Using the data below, please return every line exactly as given.

### Data items

# # #

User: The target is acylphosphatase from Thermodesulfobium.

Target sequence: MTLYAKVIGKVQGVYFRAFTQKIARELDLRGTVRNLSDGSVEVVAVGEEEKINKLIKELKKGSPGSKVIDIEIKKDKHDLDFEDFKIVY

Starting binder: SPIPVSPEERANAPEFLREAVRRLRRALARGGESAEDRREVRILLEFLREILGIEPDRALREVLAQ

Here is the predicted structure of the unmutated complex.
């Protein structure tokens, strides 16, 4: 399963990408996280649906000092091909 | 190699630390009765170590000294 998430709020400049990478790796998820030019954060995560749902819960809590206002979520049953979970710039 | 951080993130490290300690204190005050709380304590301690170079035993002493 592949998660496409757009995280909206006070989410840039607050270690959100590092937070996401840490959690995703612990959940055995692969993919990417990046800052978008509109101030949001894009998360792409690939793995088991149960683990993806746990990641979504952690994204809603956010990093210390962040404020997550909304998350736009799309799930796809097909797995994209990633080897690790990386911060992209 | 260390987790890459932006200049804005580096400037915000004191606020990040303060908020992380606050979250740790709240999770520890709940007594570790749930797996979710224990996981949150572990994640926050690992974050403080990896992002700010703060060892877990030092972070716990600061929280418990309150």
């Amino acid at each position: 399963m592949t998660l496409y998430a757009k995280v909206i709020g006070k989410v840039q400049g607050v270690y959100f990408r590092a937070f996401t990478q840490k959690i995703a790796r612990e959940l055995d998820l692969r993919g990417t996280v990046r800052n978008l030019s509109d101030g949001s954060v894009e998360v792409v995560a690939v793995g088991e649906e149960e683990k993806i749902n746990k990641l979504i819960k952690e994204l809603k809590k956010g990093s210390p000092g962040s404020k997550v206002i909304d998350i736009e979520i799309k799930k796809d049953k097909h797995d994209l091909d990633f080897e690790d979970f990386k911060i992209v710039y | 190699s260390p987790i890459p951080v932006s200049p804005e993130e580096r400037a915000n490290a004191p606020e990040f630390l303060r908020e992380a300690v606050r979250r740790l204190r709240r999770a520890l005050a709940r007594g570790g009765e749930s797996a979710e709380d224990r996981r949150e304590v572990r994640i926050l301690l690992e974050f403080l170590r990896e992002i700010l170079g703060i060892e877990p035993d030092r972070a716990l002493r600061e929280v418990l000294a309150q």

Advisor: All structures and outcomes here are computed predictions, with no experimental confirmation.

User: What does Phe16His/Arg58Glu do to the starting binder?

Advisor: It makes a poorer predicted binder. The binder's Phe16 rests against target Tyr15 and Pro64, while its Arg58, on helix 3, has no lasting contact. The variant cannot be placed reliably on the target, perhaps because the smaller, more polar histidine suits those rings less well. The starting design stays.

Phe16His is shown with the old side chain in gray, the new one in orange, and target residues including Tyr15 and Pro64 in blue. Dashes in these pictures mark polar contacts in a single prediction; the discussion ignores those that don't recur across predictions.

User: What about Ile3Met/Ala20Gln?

# # #

### Written answer
User: The target is acylphosphatase from Thermodesulfobium.

Target sequence: MTLYAKVIGKVQGVYFRAFTQKIARELDLRGTVRNLSDGSVEVVAVGEEEKINKLIKELKKGSPGSKVIDIEIKKDKHDLDFEDFKIVY

Starting binder: SPIPVSPEERANAPEFLREAVRRLRRALARGGESAEDRREVRILLEFLREILGIEPDRALREVLAQ

Here is the predicted structure of the unmutated complex.
């Protein structure tokens, strides 16, 4: 399963990408996280649906000092091909 | 190699630390009765170590000294 998430709020400049990478790796998820030019954060995560749902819960809590206002979520049953979970710039 | 951080993130490290300690204190005050709380304590301690170079035993002493 592949998660496409757009995280909206006070989410840039607050270690959100590092937070996401840490959690995703612990959940055995692969993919990417990046800052978008509109101030949001894009998360792409690939793995088991149960683990993806746990990641979504952690994204809603956010990093210390962040404020997550909304998350736009799309799930796809097909797995994209990633080897690790990386911060992209 | 260390987790890459932006200049804005580096400037915000004191606020990040303060908020992380606050979250740790709240999770520890709940007594570790749930797996979710224990996981949150572990994640926050690992974050403080990896992002700010703060060892877990030092972070716990600061929280418990309150």
């Amino acid at each position: 399963m592949t998660l496409y998430a757009k995280v909206i709020g006070k989410v840039q400049g607050v270690y959100f990408r590092a937070f996401t990478q840490k959690i995703a790796r612990e959940l055995d998820l692969r993919g990417t996280v990046r800052n978008l030019s509109d101030g949001s954060v894009e998360v792409v995560a690939v793995g088991e649906e149960e683990k993806i749902n746990k990641l979504i819960k952690e994204l809603k809590k956010g990093s210390p000092g962040s404020k997550v206002i909304d998350i736009e979520i799309k799930k796809d049953k097909h797995d994209l091909d990633f080897e690790d979970f990386k911060i992209v710039y | 190699s260390p987790i890459p951080v932006s200049p804005e993130e580096r400037a915000n490290a004191p606020e990040f630390l303060r908020e992380a300690v606050r979250r740790l204190r709240r999770a520890l005050a709940r007594g570790g009765e749930s797996a979710e709380d224990r996981r949150e304590v572990r994640i926050l301690l690992e974050f403080l170590r990896e992002i700010l170079g703060i060892e877990p035993d030092r972070a716990l002493r600061e929280v418990l000294a309150q």

Advisor: All structures and outcomes here are computed predictions, with no experimental confirmation.

User: What does Phe16His/Arg58Glu do to the starting binder?

Advisor: It makes a poorer predicted binder. The binder's Phe16 rests against target Tyr15 and Pro64, while its Arg58, on helix 3, has no lasting contact. The variant cannot be placed reliably on the target, perhaps because the smaller, more polar histidine suits those rings less well. The starting design stays.

Phe16His is shown with the old side chain in gray, the new one in orange, and target residues including Tyr15 and Pro64 in blue. Dashes in these pictures mark polar contacts in a single prediction; the discussion ignores those that don't recur across predictions.

User: What about Ile3Met/Ala20Gln?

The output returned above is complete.